Une mobilisation en demi-teinte face à un dispositif renforcé
Le sit-in annoncé par une partie de l’opposition congolaise contre la proposition de loi sur le référendum n’a pas provoqué les tensions redoutées vendredi 12 juin à Kinshasa. Aux abords du Palais du Peuple, siège du Parlement, le calme a prévalu tout au long de la journée malgré un important dispositif policier déployé pour sécuriser le périmètre.
Selon les constats des reporters de Voltefaceinfos7.com et les informations recueillies par l’Agence congolaise de presse (ACP), la mobilisation est restée faible tandis que les activités se poursuivaient normalement dans plusieurs secteurs environnants.
Le Parlement transformé en forteresse préventive
Très tôt dans la matinée, des barrières de sécurité, des cordons policiers et des points de contrôle ont été installés sur les principales voies d’accès menant au Palais du Peuple. La Police nationale congolaise affirme avoir privilégié une approche préventive afin d’éviter tout débordement.
« La sécurité est assurée et il n’y a pas de trouble ni de débordement », a déclaré un commissaire supérieur adjoint de la PNC chargé du commandement des unités déployées sur le terrain.
Cette démonstration sécuritaire traduit la sensibilité politique du débat autour de la question référendaire, devenue l’un des sujets les plus discutés de la scène nationale.
Entre contestation politique et démonstration institutionnelle
À quelques kilomètres de là, des militants de l’Ecidé se sont regroupés devant le siège de leur formation politique dans l’attente du lancement de l’action annoncée.
« Nous sommes rassemblés ici afin de protester contre le projet de révision de la Constitution », a indiqué Armand Mawete, militant du parti dirigé par Martin Fayulu.
Cependant, l’écart observé entre les attentes de mobilisation et la réalité du terrain interroge sur la capacité actuelle de l’opposition à transformer son discours contestataire en démonstration populaire de grande ampleur.
Le référendum, nouveau front du débat national
Au-delà du sit-in lui-même, l’enjeu demeure profondément politique. La controverse autour de la proposition de loi sur le référendum cristallise les inquiétudes, les attentes et les divergences qui traversent la classe politique congolaise.

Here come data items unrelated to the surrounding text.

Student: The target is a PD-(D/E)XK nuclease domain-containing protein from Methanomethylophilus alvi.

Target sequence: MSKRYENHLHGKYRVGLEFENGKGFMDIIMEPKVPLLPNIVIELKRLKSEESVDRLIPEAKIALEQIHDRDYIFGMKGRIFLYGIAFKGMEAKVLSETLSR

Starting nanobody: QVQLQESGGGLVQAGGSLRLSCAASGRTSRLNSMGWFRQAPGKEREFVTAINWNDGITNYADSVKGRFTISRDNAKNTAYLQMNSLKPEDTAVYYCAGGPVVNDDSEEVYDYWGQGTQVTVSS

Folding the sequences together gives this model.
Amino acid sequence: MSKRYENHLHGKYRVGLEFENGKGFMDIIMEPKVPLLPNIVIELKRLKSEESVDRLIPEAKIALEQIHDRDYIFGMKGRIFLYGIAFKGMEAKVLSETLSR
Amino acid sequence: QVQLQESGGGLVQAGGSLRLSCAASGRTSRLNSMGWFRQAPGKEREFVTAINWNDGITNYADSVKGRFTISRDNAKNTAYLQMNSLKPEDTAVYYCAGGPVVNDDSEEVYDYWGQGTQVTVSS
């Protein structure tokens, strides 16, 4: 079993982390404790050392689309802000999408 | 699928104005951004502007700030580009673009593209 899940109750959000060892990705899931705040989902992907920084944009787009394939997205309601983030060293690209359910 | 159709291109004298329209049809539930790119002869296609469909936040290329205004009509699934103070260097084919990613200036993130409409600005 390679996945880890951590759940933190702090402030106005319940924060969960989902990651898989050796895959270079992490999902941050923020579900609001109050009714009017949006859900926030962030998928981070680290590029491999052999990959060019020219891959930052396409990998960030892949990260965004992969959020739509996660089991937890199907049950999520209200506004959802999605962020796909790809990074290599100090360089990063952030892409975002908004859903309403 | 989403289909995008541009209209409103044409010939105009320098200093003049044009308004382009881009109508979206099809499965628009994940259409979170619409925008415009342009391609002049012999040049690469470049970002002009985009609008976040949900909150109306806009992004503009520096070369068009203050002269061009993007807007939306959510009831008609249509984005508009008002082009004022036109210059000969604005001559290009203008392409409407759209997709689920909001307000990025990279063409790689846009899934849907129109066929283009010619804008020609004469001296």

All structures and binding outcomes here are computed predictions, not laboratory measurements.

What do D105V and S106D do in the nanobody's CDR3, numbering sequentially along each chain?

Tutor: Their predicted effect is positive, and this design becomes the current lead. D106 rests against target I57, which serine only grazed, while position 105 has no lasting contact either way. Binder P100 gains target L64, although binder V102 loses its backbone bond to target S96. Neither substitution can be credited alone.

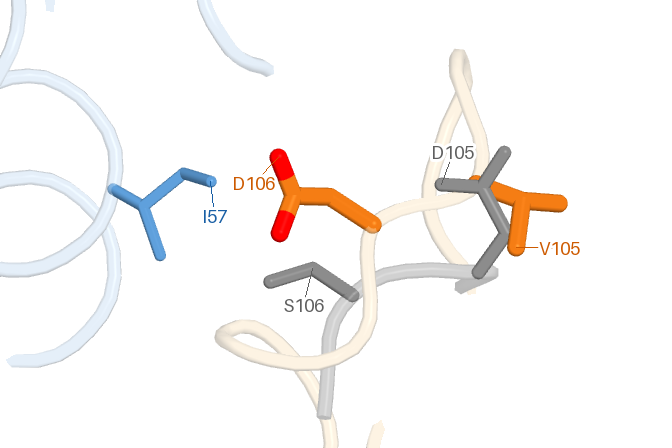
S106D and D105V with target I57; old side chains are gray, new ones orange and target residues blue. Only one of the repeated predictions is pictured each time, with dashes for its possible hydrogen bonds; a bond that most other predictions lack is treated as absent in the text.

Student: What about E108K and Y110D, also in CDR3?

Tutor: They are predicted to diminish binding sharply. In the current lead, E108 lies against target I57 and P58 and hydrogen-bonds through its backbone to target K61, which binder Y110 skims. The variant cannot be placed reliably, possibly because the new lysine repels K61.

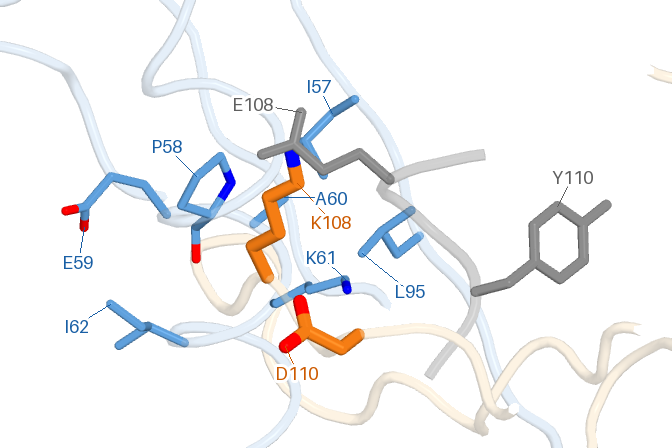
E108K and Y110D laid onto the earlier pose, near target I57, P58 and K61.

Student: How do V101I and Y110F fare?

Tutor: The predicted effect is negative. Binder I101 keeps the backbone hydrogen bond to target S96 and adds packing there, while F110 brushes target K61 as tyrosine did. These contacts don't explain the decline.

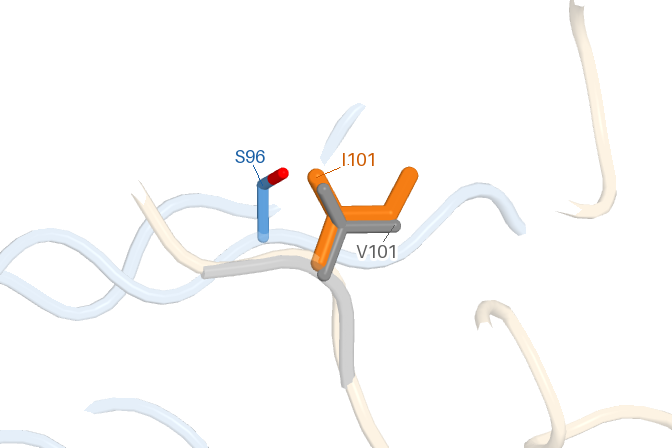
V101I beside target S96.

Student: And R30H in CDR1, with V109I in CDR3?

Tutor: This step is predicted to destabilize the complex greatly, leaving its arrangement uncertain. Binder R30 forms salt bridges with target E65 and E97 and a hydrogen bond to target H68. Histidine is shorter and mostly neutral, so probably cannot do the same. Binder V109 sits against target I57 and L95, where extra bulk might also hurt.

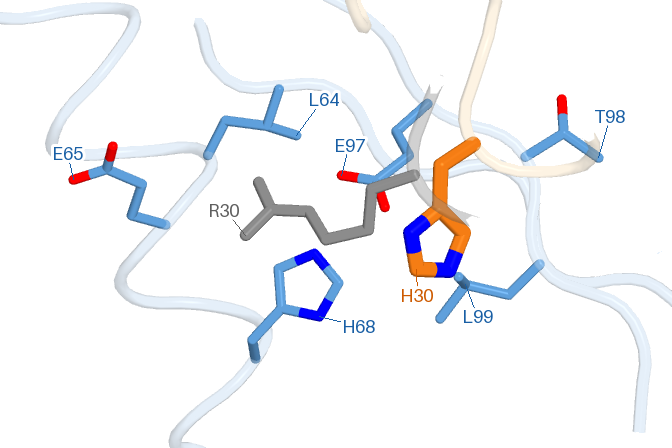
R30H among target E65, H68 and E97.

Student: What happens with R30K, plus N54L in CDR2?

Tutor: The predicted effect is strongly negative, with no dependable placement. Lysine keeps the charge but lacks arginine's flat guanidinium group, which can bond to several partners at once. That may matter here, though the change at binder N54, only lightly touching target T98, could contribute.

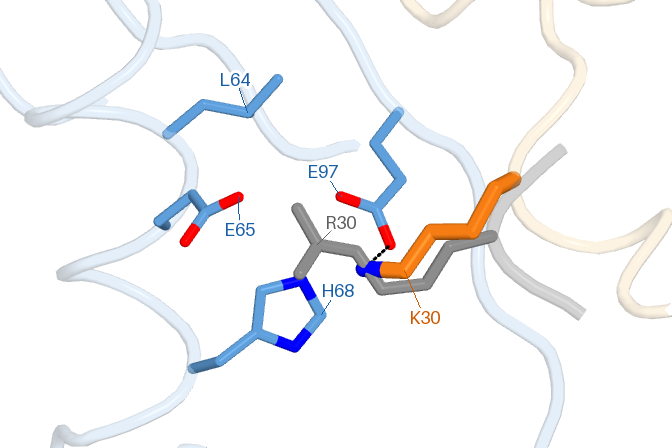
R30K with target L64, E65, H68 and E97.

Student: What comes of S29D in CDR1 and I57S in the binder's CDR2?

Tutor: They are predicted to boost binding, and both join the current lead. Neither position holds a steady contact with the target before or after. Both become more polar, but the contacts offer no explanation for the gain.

La décision du gouvernement provincial de réorienter la manifestation vers le terrain Assossa, dans la commune de Kasa-Vubu, illustre la volonté des autorités de préserver l’ordre public autour des institutions stratégiques de la République.
Comme le rappelait le philosophe Paul Ricœur, « la démocratie n’est pas un état acquis mais un débat permanent ». À Kinshasa, le calme observé autour du Palais du Peuple rappelle que les grandes batailles politiques ne se mesurent pas seulement à l’intensité des slogans, mais également à la capacité des acteurs à convaincre l’opinion dans le respect des institutions et de l’ordre public.